*** Exercise material Section Begins ***

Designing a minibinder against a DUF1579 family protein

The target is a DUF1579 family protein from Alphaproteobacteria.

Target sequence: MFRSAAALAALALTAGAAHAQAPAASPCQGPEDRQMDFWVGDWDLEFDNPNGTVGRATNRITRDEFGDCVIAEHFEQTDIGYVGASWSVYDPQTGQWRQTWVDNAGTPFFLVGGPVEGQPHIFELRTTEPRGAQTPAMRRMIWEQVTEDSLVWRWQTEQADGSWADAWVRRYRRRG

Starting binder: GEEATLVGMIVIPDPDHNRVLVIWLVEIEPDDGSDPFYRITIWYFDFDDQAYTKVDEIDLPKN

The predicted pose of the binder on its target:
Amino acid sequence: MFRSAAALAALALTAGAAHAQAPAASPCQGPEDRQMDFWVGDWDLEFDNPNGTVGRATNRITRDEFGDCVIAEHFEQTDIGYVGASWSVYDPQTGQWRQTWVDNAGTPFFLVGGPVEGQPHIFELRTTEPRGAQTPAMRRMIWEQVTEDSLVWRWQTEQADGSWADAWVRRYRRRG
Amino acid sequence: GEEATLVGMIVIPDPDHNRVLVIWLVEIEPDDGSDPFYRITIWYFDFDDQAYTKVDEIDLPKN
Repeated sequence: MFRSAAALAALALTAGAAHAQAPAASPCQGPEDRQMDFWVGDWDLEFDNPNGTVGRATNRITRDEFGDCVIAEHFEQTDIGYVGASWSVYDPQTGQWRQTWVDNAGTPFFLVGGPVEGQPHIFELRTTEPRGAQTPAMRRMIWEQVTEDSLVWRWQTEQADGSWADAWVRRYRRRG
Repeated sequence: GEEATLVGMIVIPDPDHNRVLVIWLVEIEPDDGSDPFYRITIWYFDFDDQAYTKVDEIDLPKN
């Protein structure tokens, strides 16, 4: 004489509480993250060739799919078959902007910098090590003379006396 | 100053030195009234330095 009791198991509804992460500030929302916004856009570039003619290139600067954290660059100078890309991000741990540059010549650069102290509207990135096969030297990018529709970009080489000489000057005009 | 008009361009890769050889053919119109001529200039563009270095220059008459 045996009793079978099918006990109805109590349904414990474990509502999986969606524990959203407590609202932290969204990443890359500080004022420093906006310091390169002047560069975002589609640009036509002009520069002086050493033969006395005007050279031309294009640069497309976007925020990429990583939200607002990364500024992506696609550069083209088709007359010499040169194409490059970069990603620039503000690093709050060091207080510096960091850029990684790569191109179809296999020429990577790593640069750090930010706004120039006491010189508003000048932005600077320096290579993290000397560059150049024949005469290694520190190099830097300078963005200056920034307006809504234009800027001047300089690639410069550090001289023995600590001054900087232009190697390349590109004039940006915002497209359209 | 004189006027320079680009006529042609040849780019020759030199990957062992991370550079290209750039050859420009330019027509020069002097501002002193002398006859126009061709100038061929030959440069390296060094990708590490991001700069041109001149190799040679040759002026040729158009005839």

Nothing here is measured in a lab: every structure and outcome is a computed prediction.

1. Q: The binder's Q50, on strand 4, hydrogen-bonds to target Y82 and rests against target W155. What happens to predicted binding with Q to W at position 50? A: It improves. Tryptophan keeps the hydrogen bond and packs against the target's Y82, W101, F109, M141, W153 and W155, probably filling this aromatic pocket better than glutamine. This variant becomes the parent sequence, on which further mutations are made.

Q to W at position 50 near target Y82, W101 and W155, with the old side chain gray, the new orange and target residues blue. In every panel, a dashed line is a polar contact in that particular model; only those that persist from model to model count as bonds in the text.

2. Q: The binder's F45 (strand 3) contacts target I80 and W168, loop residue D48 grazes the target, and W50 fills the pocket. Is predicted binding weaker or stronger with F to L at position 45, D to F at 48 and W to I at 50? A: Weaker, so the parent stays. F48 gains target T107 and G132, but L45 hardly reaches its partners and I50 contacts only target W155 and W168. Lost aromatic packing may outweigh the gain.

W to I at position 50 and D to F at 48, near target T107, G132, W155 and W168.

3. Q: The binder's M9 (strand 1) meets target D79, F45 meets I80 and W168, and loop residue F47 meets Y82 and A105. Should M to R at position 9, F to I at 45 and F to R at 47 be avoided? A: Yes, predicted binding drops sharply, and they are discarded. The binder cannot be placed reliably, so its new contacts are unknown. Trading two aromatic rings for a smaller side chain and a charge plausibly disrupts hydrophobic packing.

*** Exercise material Section Ends ***

■ Exercise description ■
Set every line down again exactly. Begin with the first line of the entries and finish with the line containing "The target is".

■ Expected output ■
Designing a minibinder against a DUF1579 family protein

The target is a DUF1579 family protein from Alphaproteobacteria.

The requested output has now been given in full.